#### Assignment
In the entries below, find the line with "The target is a" and the line with "Predicted starting complex, target". Return those two lines and all lines between them, exactly.

╭─ Information provided

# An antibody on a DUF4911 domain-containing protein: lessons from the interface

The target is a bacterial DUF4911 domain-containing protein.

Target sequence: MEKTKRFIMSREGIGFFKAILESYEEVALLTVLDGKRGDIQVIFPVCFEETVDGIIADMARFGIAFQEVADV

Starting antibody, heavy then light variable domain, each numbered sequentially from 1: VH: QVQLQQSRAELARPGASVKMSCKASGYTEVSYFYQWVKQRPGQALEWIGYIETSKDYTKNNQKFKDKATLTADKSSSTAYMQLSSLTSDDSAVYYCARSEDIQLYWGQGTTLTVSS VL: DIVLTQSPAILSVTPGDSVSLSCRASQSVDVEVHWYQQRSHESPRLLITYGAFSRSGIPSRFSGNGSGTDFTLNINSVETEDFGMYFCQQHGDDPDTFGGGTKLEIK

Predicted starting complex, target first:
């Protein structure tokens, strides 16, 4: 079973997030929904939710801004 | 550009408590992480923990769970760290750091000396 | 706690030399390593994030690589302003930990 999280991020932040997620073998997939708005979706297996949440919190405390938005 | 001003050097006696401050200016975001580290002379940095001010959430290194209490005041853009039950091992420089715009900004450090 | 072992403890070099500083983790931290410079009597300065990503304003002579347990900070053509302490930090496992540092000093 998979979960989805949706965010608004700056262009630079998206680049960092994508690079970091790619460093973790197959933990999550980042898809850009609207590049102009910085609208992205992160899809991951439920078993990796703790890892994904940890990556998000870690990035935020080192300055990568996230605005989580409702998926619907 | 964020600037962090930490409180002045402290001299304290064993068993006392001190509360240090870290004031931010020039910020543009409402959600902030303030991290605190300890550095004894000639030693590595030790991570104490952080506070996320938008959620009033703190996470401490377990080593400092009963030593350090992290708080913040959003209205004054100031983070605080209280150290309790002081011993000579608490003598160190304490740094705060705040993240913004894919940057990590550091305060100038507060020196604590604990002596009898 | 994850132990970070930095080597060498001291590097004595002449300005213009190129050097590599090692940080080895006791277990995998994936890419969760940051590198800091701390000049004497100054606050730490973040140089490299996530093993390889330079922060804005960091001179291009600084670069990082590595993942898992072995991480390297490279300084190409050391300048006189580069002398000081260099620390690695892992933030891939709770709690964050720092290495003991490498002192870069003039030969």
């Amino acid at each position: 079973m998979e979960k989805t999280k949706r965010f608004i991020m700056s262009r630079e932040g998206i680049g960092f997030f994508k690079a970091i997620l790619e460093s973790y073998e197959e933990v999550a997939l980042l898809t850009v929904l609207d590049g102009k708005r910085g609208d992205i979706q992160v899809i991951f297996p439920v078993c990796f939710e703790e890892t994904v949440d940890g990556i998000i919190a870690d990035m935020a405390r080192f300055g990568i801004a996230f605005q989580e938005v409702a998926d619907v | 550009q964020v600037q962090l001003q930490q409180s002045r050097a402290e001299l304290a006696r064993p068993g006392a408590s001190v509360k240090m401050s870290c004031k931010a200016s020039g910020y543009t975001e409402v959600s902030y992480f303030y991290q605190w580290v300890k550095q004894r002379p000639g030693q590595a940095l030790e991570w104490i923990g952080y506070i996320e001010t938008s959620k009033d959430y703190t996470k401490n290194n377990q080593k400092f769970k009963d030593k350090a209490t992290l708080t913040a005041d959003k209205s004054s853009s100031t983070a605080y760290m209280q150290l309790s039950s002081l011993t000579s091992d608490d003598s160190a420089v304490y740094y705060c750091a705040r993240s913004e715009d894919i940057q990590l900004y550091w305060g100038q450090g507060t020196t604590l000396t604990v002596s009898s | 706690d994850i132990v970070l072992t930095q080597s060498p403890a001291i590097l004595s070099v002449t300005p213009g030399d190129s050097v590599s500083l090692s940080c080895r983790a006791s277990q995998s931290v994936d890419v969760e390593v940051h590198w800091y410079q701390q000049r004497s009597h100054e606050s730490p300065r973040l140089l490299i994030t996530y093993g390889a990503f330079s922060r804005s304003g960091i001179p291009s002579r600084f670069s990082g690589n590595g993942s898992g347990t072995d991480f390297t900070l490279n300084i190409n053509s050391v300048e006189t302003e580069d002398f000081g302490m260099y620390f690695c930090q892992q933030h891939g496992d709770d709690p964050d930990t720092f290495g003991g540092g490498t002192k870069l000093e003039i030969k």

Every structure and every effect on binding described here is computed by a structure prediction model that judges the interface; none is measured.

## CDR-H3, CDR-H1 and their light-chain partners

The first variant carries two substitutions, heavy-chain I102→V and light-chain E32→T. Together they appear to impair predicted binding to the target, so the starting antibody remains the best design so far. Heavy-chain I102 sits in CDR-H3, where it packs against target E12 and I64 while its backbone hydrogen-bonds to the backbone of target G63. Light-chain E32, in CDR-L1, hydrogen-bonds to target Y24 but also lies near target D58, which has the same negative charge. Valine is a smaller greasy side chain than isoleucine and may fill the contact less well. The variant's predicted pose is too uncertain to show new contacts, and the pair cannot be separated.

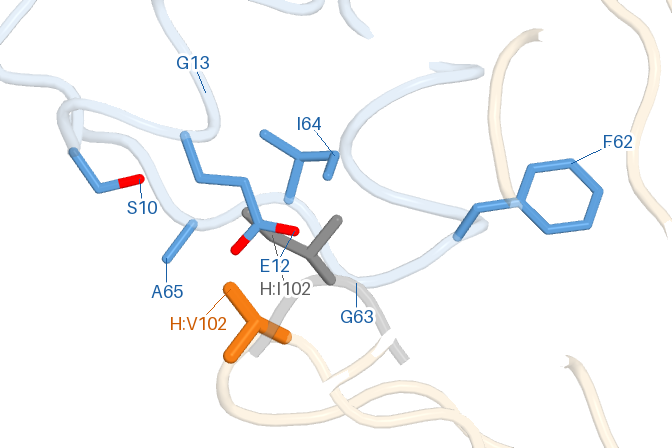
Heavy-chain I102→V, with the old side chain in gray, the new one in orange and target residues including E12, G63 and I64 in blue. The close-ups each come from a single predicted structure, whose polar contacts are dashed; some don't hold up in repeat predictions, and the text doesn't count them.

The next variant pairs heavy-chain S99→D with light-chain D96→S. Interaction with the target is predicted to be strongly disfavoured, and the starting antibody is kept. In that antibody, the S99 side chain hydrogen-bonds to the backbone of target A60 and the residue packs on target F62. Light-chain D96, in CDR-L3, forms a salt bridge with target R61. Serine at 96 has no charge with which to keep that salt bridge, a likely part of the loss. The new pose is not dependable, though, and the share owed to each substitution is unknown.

╰─

#### Your response
The target is a bacterial DUF4911 domain-containing protein.

Target sequence: MEKTKRFIMSREGIGFFKAILESYEEVALLTVLDGKRGDIQVIFPVCFEETVDGIIADMARFGIAFQEVADV

Starting antibody, heavy then light variable domain, each numbered sequentially from 1: VH: QVQLQQSRAELARPGASVKMSCKASGYTEVSYFYQWVKQRPGQALEWIGYIETSKDYTKNNQKFKDKATLTADKSSSTAYMQLSSLTSDDSAVYYCARSEDIQLYWGQGTTLTVSS VL: DIVLTQSPAILSVTPGDSVSLSCRASQSVDVEVHWYQQRSHESPRLLITYGAFSRSGIPSRFSGNGSGTDFTLNINSVETEDFGMYFCQQHGDDPDTFGGGTKLEIK

Predicted starting complex, target first:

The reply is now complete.